- Exercise goal -
The reply should be the records repeated exactly, without any images.

Records from a data source
- - - - - - -

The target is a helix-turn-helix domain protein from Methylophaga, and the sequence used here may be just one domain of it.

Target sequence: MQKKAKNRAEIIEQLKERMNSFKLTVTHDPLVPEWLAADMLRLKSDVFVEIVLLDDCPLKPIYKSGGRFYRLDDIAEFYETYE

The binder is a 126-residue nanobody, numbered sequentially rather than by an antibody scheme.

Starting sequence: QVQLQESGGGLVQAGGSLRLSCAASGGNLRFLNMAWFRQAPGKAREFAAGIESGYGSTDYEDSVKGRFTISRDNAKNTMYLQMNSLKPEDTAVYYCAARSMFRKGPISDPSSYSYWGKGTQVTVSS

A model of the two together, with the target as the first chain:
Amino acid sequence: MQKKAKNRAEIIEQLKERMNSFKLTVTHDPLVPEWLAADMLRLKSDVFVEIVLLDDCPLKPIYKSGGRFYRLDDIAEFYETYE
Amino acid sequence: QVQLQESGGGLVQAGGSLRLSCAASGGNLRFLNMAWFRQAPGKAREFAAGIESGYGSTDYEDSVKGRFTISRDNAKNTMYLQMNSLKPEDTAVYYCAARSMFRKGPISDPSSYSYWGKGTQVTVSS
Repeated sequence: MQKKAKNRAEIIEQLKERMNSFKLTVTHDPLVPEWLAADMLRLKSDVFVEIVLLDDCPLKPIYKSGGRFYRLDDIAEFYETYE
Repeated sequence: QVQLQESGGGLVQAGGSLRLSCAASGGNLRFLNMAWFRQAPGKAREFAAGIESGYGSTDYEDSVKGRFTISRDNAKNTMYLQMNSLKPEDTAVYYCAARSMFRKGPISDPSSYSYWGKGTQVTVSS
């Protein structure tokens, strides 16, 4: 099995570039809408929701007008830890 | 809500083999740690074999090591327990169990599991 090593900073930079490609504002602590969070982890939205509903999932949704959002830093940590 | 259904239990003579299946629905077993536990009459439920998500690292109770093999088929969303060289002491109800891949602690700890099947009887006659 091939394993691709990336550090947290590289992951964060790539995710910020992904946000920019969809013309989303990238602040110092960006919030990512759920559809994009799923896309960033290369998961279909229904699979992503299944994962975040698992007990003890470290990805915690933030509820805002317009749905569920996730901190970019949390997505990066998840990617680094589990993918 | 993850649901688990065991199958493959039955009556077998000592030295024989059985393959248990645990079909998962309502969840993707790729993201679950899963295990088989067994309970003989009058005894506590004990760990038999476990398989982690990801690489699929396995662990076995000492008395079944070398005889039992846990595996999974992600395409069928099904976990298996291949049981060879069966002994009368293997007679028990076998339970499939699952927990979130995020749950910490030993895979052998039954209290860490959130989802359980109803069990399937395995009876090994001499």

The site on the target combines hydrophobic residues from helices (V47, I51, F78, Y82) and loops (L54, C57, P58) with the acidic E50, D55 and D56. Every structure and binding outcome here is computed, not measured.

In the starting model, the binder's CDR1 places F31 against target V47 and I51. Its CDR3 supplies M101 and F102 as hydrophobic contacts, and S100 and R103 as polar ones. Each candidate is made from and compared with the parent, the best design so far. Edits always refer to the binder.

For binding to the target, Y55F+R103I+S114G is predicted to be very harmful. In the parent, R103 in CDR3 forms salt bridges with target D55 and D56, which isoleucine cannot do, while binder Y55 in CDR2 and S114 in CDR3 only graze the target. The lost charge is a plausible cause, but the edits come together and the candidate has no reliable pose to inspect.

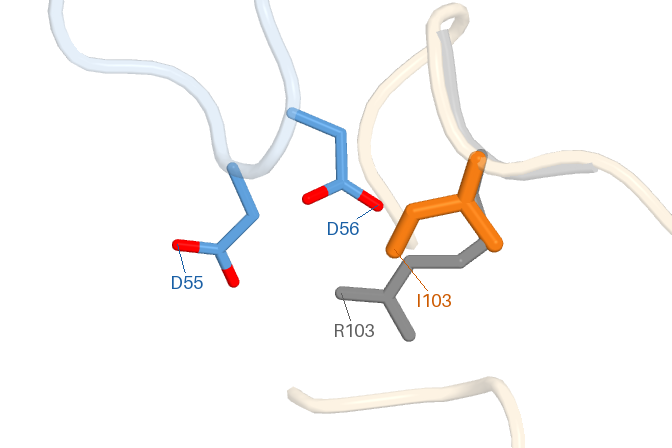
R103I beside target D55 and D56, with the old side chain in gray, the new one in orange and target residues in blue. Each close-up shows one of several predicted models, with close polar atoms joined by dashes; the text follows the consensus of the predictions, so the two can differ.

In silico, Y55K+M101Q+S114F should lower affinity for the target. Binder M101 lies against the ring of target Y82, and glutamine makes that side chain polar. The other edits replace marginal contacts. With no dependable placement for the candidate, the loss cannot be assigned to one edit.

- - - - - - -

- Response -
The target is a helix-turn-helix domain protein from Methylophaga, and the sequence used here may be just one domain of it.

Target sequence: MQKKAKNRAEIIEQLKERMNSFKLTVTHDPLVPEWLAADMLRLKSDVFVEIVLLDDCPLKPIYKSGGRFYRLDDIAEFYETYE

The binder is a 126-residue nanobody, numbered sequentially rather than by an antibody scheme.

Starting sequence: QVQLQESGGGLVQAGGSLRLSCAASGGNLRFLNMAWFRQAPGKAREFAAGIESGYGSTDYEDSVKGRFTISRDNAKNTMYLQMNSLKPEDTAVYYCAARSMFRKGPISDPSSYSYWGKGTQVTVSS

A model of the two together, with the target as the first chain:
Amino acid sequence: MQKKAKNRAEIIEQLKERMNSFKLTVTHDPLVPEWLAADMLRLKSDVFVEIVLLDDCPLKPIYKSGGRFYRLDDIAEFYETYE
Amino acid sequence: QVQLQESGGGLVQAGGSLRLSCAASGGNLRFLNMAWFRQAPGKAREFAAGIESGYGSTDYEDSVKGRFTISRDNAKNTMYLQMNSLKPEDTAVYYCAARSMFRKGPISDPSSYSYWGKGTQVTVSS
Repeated sequence: MQKKAKNRAEIIEQLKERMNSFKLTVTHDPLVPEWLAADMLRLKSDVFVEIVLLDDCPLKPIYKSGGRFYRLDDIAEFYETYE
Repeated sequence: QVQLQESGGGLVQAGGSLRLSCAASGGNLRFLNMAWFRQAPGKAREFAAGIESGYGSTDYEDSVKGRFTISRDNAKNTMYLQMNSLKPEDTAVYYCAARSMFRKGPISDPSSYSYWGKGTQVTVSS
């Protein structure tokens, strides 16, 4: 099995570039809408929701007008830890 | 809500083999740690074999090591327990169990599991 090593900073930079490609504002602590969070982890939205509903999932949704959002830093940590 | 259904239990003579299946629905077993536990009459439920998500690292109770093999088929969303060289002491109800891949602690700890099947009887006659 091939394993691709990336550090947290590289992951964060790539995710910020992904946000920019969809013309989303990238602040110092960006919030990512759920559809994009799923896309960033290369998961279909229904699979992503299944994962975040698992007990003890470290990805915690933030509820805002317009749905569920996730901190970019949390997505990066998840990617680094589990993918 | 993850649901688990065991199958493959039955009556077998000592030295024989059985393959248990645990079909998962309502969840993707790729993201679950899963295990088989067994309970003989009058005894506590004990760990038999476990398989982690990801690489699929396995662990076995000492008395079944070398005889039992846990595996999974992600395409069928099904976990298996291949049981060879069966002994009368293997007679028990076998339970499939699952927990979130995020749950910490030993895979052998039954209290860490959130989802359980109803069990399937395995009876090994001499």

The site on the target combines hydrophobic residues from helices (V47, I51, F78, Y82) and loops (L54, C57, P58) with the acidic E50, D55 and D56. Every structure and binding outcome here is computed, not measured.

In the starting model, the binder's CDR1 places F31 against target V47 and I51. Its CDR3 supplies M101 and F102 as hydrophobic contacts, and S100 and R103 as polar ones. Each candidate is made from and compared with the parent, the best design so far. Edits always refer to the binder.

For binding to the target, Y55F+R103I+S114G is predicted to be very harmful. In the parent, R103 in CDR3 forms salt bridges with target D55 and D56, which isoleucine cannot do, while binder Y55 in CDR2 and S114 in CDR3 only graze the target. The lost charge is a plausible cause, but the edits come together and the candidate has no reliable pose to inspect.

R103I beside target D55 and D56, with the old side chain in gray, the new one in orange and target residues in blue. Each close-up shows one of several predicted models, with close polar atoms joined by dashes; the text follows the consensus of the predictions, so the two can differ.

In silico, Y55K+M101Q+S114F should lower affinity for the target. Binder M101 lies against the ring of target Y82, and glutamine makes that side chain polar. The other edits replace marginal contacts. With no dependable placement for the candidate, the loss cannot be assigned to one edit.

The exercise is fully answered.